I put my reply below your post so as to avoid having to quote the whole
thing.

Charles

-----Original Message-----
From: IBM Mainframe Discussion List [mailto:[EMAIL PROTECTED] On Behalf
Of McKown, John
Sent: Wednesday, December 13, 2006 2:20 PM
To: [email protected]
Subject: Re: IBM sues maker of Intel-based Mainframe clones

And that is what makes software patents so frustrating. How do I, as a
programmer, know if some code sequence that I just wrote from my own
head, violates a patent? From what I have been told, it is impossible to
know because only a patent attorney is qualified to make that call. And
if I look at what is patented and come to the conclusion that I don't
violate a patent, but I actually do, then I face a much greater
liability for infringing the patent than I would if I didn't even bother
to look.

-------------------------------------------------------

Charles's reply:

I hear you. All I can say is that what you say is equally true if you
substitute "gizmo that I just constructed" for "code sequence that I just
wrote" -- and patents (for gizmos) are considered by many to be a
cornerstone of our system of rewarding inventors for their creativity.

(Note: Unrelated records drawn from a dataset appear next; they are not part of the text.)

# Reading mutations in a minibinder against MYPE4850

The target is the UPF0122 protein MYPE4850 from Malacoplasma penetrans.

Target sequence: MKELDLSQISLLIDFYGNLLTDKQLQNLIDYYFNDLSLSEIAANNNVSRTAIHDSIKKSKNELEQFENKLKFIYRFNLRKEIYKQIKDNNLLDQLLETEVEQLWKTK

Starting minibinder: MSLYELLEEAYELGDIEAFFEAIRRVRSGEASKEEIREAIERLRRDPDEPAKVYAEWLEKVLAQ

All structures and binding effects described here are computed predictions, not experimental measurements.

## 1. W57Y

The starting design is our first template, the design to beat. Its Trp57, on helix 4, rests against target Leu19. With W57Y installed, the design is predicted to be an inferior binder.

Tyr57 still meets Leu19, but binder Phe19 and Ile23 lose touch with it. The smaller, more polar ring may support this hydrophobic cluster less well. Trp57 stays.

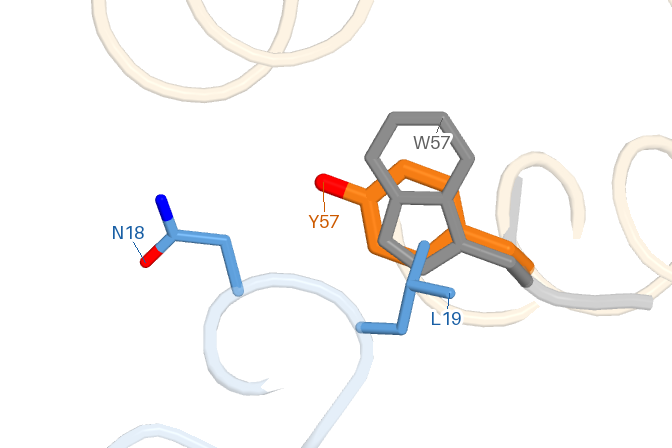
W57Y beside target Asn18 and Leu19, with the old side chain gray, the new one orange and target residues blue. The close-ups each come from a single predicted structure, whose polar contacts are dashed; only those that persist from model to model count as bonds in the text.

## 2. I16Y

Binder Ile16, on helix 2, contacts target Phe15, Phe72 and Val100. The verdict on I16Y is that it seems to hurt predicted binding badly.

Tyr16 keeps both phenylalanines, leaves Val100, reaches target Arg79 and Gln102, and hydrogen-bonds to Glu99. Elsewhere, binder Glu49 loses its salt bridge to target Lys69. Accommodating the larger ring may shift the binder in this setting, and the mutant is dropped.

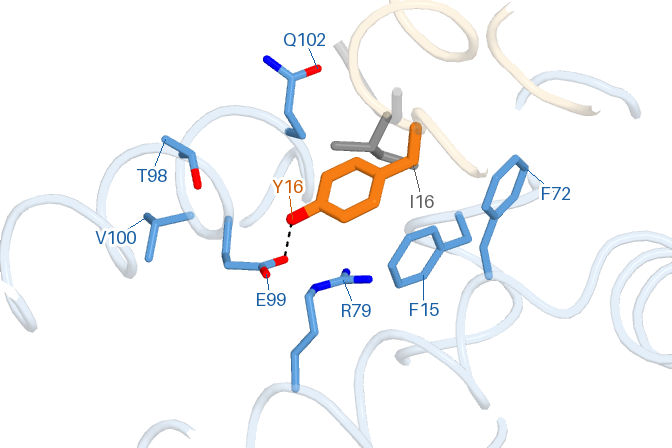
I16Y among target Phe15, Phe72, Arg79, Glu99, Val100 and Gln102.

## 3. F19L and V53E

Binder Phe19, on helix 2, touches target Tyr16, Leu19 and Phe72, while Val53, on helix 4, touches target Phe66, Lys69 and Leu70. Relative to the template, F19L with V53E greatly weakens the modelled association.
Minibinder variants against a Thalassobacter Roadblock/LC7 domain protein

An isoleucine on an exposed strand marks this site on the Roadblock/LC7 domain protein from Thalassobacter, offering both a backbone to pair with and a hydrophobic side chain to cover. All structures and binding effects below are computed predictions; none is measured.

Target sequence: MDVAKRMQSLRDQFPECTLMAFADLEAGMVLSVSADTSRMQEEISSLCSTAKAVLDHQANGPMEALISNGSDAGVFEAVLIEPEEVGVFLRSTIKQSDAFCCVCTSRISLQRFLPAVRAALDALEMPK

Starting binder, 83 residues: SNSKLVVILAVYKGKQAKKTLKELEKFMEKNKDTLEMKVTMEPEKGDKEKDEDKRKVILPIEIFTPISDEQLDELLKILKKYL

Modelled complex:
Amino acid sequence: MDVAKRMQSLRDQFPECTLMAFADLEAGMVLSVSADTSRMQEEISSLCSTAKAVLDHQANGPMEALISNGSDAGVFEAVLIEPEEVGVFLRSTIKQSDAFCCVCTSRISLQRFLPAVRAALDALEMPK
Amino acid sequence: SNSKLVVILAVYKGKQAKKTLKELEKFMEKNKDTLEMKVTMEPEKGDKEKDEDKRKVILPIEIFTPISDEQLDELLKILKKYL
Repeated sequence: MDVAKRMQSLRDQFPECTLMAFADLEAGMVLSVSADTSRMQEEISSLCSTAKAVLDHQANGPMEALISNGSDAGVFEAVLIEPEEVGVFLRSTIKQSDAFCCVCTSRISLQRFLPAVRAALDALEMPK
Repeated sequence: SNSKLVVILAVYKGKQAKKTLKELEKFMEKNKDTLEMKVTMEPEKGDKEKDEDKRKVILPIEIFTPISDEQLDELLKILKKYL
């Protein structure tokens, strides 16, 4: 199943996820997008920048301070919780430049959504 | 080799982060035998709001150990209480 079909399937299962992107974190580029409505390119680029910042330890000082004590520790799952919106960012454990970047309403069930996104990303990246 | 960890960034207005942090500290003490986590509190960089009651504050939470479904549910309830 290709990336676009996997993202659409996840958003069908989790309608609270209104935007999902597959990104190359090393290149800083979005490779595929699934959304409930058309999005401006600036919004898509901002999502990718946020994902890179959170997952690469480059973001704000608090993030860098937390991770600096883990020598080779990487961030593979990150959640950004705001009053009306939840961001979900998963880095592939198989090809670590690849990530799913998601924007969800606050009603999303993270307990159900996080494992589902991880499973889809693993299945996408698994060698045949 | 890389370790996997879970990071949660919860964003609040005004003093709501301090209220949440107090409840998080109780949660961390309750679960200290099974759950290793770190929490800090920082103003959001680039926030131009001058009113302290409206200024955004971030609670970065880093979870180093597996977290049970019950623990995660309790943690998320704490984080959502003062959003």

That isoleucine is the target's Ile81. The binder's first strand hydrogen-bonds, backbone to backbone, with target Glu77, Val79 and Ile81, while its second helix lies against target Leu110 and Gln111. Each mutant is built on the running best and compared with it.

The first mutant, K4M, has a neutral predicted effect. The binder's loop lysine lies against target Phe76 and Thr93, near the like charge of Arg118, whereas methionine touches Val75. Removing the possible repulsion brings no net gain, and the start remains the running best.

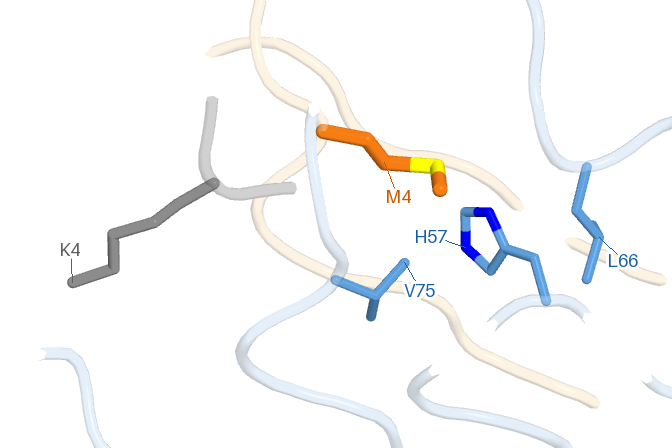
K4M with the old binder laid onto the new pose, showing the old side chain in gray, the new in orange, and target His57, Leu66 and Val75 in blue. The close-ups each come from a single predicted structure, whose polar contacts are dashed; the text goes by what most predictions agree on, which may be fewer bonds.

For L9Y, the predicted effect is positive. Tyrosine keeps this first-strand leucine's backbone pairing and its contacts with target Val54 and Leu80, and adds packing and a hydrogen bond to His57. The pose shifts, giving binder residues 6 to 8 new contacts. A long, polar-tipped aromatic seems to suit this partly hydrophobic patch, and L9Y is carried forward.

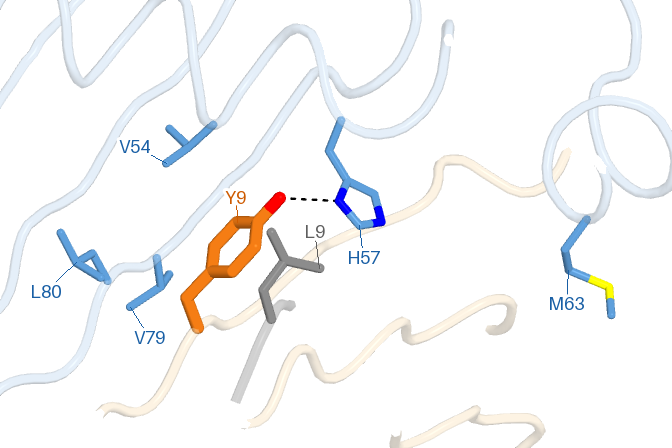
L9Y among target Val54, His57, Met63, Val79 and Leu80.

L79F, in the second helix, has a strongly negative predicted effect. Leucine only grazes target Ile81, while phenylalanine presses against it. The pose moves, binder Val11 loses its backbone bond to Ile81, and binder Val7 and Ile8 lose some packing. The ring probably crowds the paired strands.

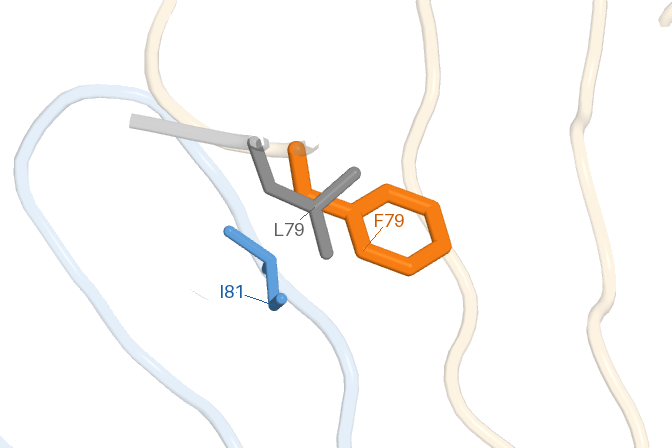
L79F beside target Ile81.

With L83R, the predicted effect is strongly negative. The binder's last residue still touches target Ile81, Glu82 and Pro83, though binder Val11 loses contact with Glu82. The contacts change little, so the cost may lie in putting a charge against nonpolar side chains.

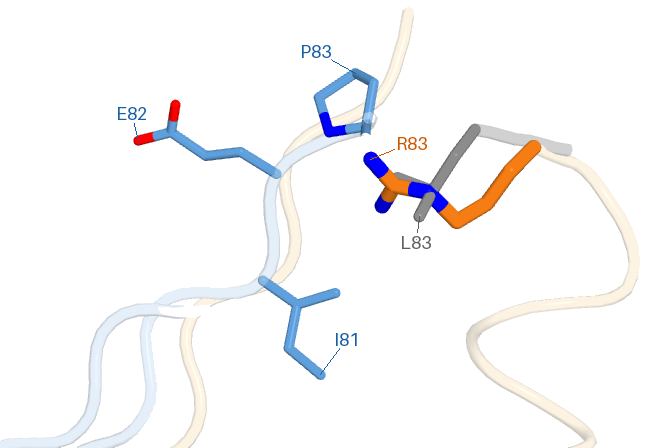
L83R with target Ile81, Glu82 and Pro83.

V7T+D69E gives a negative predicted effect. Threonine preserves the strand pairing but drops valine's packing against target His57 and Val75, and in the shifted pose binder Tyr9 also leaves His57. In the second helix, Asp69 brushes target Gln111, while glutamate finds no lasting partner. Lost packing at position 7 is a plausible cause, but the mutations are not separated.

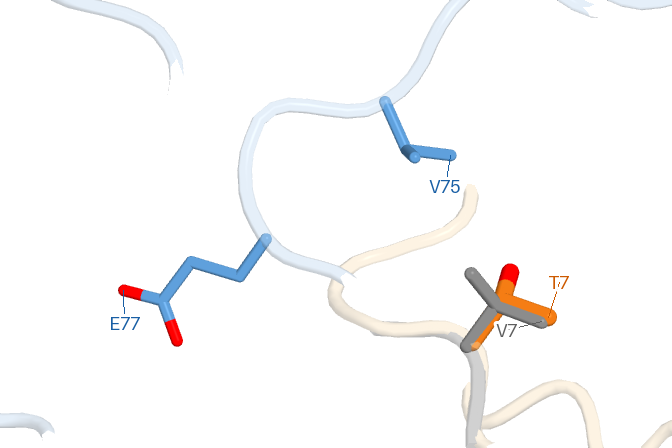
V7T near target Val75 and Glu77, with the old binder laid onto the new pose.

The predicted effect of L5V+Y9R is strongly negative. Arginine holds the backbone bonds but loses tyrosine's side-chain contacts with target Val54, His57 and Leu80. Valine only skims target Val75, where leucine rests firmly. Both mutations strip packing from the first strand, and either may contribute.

And I think this goes to the heart of the matter. I know this is unpopular
with this group, but I don't think we should throw out software patents. I
would ask:

How come you think if someone invents something made out of brass gears s/he
should be entitled to patent protection, but not if s/he invents something
made out of computer software?

Are there flaws in the process? You bet. I would say they are:

- Lack of openness that would invite "prior art" from the public into the
PTO's process, especially from interested parties.
- Lack of sufficient software expertise in the PTO.
- Duration too long. Think about it. 28 years used to be a reasonable amount
of time. It's not any more. That's more than the time from the first IBM PC
until now! Would your attitude toward software patents soften if all, or all
"hi-tech" (defined somehow), patents had a duration of, perhaps, FIVE years?

I say we should not throw out the baby of software patents with the bath
water of protection for inventors -- of any type.

Two more things:

1. Disclaimer: I'm not totally disinterested. I have a software patent
pending.
2. If you think the PTO will let you patent anything at all with no serious
examination, I can tell you from personal experience that it ain't so.